The Sabbath is not only a time to tell our adherents about the evils of society; we need to become religious, scholarly, and social activists in order to make a difference. We need to show, to demonstrate, and employ how-to strategies that will take the gospel into the streets of our urban areas. I know for some of us this is no easy quest. There are some in organized religion who by their words and actions seem to suggest that it's dangerous and sinful to discuss and de-velop strategies for dealing with everyday problems within the confines of traditional Sabbath worship.

To Enhance Our Mission
Robert Franklin, president of the interdenominational theological center in Atlanta and author of the challenging work Another Day's Journey, suggests five levels of faith-based community activity.6 First, congregations engage in basic charity when they provide direct relief to the hungry, homeless, those needing medical care, and so on. The second is sustained support to help people become self-reliant and capable of securing and holding employment. The third level is social service delivery, which involves a long-term institutional commitment to providing services such as child and elderly care, literacy skills, and job training and placement. The fourth level is political advocacy; this involves a congregation or coalition of faith communities representing the need of the least advantaged in society before government entities that have budget responsibilities and before the media. The fifth level is comprehensive community development in which churches take the lead or serve as partners in the revitalization and development of a community.

Our mission is both historic and prophetic. Historic in the sense that Jesus came not to be ministered unto, but to minister. Prophetic in the sense that "he that saith he abideth in him ought himself also so to walk, even as he walked"
(1 John 2:6). On Sabbath we come to worship, to repent, to praise, to pray, to testify, to fellowship, and to become spiritually reinforced and find grace to enter the fray of the marketplace. No challenge is more daunting than that of giving sacrificially of ourselves to help lift the hopes of those whose lives are steeped in the quagmire of unfulfilled expectations.

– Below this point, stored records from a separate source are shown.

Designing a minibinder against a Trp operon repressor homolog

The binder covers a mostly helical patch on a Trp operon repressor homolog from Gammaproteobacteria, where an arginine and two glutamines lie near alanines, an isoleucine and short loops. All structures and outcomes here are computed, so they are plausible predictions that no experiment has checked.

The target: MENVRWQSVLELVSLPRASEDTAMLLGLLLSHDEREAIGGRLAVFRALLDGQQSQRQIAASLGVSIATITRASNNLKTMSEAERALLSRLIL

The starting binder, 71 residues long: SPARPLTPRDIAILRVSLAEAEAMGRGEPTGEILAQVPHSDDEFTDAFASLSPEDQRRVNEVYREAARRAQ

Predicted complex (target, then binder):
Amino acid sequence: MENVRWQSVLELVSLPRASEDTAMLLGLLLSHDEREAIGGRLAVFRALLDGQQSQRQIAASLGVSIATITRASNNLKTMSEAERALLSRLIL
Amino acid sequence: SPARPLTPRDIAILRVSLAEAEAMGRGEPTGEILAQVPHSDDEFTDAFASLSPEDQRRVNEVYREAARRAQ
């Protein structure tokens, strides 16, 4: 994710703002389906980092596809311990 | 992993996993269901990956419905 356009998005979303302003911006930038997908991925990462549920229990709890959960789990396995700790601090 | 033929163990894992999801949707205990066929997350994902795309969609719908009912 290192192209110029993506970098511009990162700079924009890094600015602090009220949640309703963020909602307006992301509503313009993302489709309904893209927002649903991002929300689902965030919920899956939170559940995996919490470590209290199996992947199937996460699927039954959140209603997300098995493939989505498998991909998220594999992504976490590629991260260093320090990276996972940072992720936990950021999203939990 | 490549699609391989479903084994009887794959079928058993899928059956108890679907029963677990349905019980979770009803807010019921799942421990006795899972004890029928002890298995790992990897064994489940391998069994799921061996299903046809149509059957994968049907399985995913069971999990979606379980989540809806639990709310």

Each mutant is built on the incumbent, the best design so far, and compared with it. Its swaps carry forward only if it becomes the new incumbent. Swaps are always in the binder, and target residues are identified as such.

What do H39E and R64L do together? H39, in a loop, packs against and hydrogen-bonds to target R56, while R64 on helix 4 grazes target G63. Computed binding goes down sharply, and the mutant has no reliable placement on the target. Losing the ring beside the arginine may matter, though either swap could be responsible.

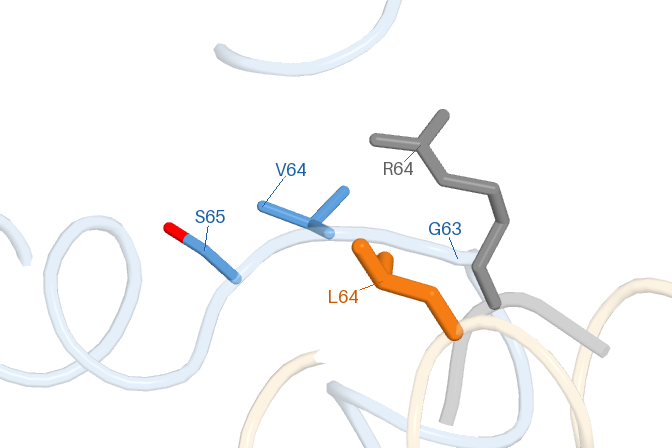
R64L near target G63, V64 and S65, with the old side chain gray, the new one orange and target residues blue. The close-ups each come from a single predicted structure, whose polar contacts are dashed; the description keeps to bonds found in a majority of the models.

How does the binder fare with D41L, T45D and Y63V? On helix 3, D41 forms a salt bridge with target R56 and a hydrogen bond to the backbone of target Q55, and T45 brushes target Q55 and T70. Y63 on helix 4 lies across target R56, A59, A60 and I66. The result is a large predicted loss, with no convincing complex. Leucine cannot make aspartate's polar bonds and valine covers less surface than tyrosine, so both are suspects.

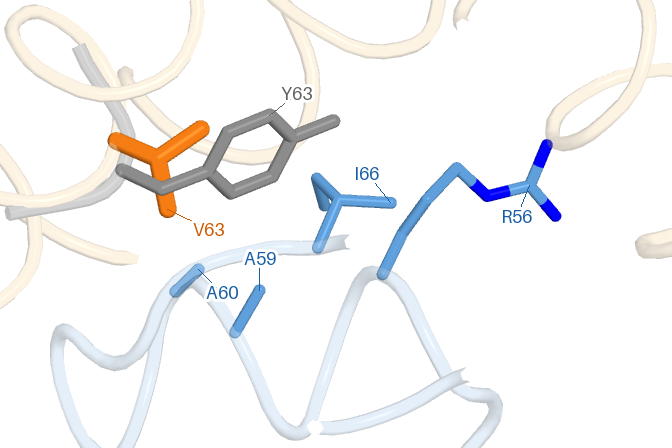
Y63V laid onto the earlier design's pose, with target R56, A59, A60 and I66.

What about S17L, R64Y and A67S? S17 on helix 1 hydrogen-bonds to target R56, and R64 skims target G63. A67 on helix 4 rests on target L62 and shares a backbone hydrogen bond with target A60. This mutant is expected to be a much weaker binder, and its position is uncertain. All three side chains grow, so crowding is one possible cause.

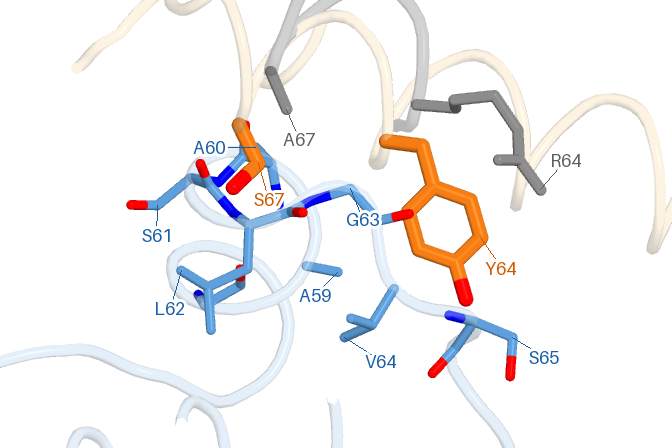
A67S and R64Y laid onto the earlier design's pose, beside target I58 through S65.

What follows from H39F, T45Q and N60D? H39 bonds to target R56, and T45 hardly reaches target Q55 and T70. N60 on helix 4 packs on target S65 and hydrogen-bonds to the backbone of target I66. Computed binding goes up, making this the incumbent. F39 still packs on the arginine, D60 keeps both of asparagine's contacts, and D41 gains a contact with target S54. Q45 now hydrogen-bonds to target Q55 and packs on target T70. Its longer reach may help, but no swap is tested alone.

The attractiveness of the Sabbath will reflect our earnest and untiring efforts for those marginalized citizens dwelling in the remote corners of society.

Ellen G. White offers reality in this wonderful passage: "The effort to bless others will react in blessings upon ourselves. This was the purpose of God in giving us a part to act in the plan of redemption. He has granted men the privilege of becoming partakers of the divine nature and, in their turn, of diffusing blessings to their fellow men. This is the highest honor, the greatest joy, that it is possible for God to bestow upon men. Those who thus become participants in labors of love are brought nearest to their Creator.

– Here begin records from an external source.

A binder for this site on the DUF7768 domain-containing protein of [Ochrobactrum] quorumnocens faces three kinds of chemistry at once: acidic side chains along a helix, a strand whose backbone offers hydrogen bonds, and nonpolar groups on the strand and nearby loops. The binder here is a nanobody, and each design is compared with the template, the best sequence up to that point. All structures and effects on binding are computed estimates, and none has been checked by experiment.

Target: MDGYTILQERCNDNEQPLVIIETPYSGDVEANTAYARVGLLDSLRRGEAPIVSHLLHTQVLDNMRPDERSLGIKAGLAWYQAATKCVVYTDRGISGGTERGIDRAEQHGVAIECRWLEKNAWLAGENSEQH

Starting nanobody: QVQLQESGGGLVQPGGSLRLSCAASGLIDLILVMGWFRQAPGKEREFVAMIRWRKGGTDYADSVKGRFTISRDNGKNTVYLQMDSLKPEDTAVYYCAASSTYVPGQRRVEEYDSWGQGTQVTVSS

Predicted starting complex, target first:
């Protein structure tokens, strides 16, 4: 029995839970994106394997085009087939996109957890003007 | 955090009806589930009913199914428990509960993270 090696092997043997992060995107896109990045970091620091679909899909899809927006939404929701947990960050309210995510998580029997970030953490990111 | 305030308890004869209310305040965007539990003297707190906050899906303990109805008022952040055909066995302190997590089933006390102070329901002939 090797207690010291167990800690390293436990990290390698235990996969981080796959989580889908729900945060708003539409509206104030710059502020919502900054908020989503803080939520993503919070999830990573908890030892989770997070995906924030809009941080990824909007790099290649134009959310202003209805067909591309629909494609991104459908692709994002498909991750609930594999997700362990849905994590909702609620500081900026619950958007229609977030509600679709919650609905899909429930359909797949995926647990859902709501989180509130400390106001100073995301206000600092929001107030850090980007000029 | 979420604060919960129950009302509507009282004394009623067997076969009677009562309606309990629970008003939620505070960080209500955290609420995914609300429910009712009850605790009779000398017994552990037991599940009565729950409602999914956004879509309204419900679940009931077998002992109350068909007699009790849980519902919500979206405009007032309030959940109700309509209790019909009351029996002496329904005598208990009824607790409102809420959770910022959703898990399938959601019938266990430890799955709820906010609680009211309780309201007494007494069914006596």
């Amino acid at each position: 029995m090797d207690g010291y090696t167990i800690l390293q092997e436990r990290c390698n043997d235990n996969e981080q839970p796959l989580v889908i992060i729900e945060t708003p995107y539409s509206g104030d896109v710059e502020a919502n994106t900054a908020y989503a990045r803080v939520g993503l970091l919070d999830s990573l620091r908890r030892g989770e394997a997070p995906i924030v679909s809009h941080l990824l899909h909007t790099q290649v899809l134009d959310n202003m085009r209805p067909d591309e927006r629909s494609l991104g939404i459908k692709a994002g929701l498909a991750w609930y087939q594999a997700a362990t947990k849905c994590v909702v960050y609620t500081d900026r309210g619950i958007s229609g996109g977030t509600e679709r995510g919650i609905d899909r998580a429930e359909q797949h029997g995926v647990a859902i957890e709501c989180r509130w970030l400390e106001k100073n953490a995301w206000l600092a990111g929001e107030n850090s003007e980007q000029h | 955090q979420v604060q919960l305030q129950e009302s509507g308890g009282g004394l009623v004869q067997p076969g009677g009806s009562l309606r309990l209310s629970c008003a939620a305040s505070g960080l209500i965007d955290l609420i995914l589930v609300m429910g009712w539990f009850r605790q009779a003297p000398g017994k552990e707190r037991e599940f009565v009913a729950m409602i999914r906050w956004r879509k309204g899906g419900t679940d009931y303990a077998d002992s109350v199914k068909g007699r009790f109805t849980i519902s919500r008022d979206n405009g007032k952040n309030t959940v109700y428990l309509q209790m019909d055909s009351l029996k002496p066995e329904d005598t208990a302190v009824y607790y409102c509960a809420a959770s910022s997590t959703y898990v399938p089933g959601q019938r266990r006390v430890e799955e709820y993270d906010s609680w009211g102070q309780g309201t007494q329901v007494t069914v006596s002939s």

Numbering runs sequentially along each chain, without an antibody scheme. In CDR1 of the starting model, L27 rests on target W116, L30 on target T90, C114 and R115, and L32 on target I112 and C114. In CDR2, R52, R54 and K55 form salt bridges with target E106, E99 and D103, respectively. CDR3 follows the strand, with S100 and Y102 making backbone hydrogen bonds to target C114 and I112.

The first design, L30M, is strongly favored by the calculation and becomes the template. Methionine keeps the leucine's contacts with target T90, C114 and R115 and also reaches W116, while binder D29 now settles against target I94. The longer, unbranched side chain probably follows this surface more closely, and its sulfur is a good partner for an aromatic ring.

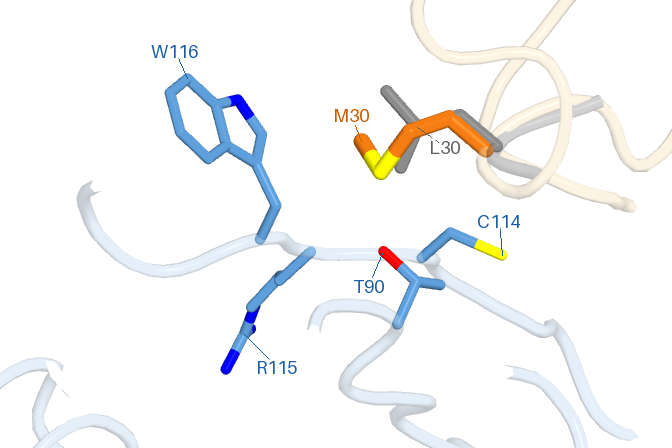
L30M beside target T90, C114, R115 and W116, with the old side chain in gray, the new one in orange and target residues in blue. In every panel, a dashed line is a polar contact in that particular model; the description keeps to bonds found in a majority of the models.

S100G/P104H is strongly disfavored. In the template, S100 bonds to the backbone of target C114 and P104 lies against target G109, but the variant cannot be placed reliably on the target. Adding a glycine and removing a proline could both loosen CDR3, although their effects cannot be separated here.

"God might have committed the message of the gospel, and all the work of loving ministry, to the heavenly angels. He might have employed other means for accomplishing His purpose. But in His infinite love He chose to make us coworkers with Himself, with Christ and the angels, that we might share the blessing, the joy, the spiritual uplifting, which results from this unselfish ministry."7

Perhaps we might even say at the conclusion of the worship service on Sabbath, "Now that the service is over, let the service begin."

_________________________
1 Abraham Joshua Heschel, The Sabbath: its meaning for modern man (New York: Farrar, Straus, and Giroux, 1995), p. 28.
2 Ibid., p. 29.
3 Ibid.
4 Hans Kung, On Being a Christian (New York: Doubleday, 1976), p. 559.
5 Henry Zylstra, Testament of Vision (Grand Rapids: Eerdmans, 1961), p. 93.
6 Robert Franklin, Another Day's Journey: Black churches confronting the American crisis (Minneapolis: Fortress Press, 1997).
7 Ellen White, Steps to Christ (Mountain View, Calif.: Pacific Press Pub. Assn., 1956), p. 79.

_________________________
Frank W. Hale, Jr., is vice provost, professor emeritus, and distinguished consultant at Ohio State University in Columbus, Ohio.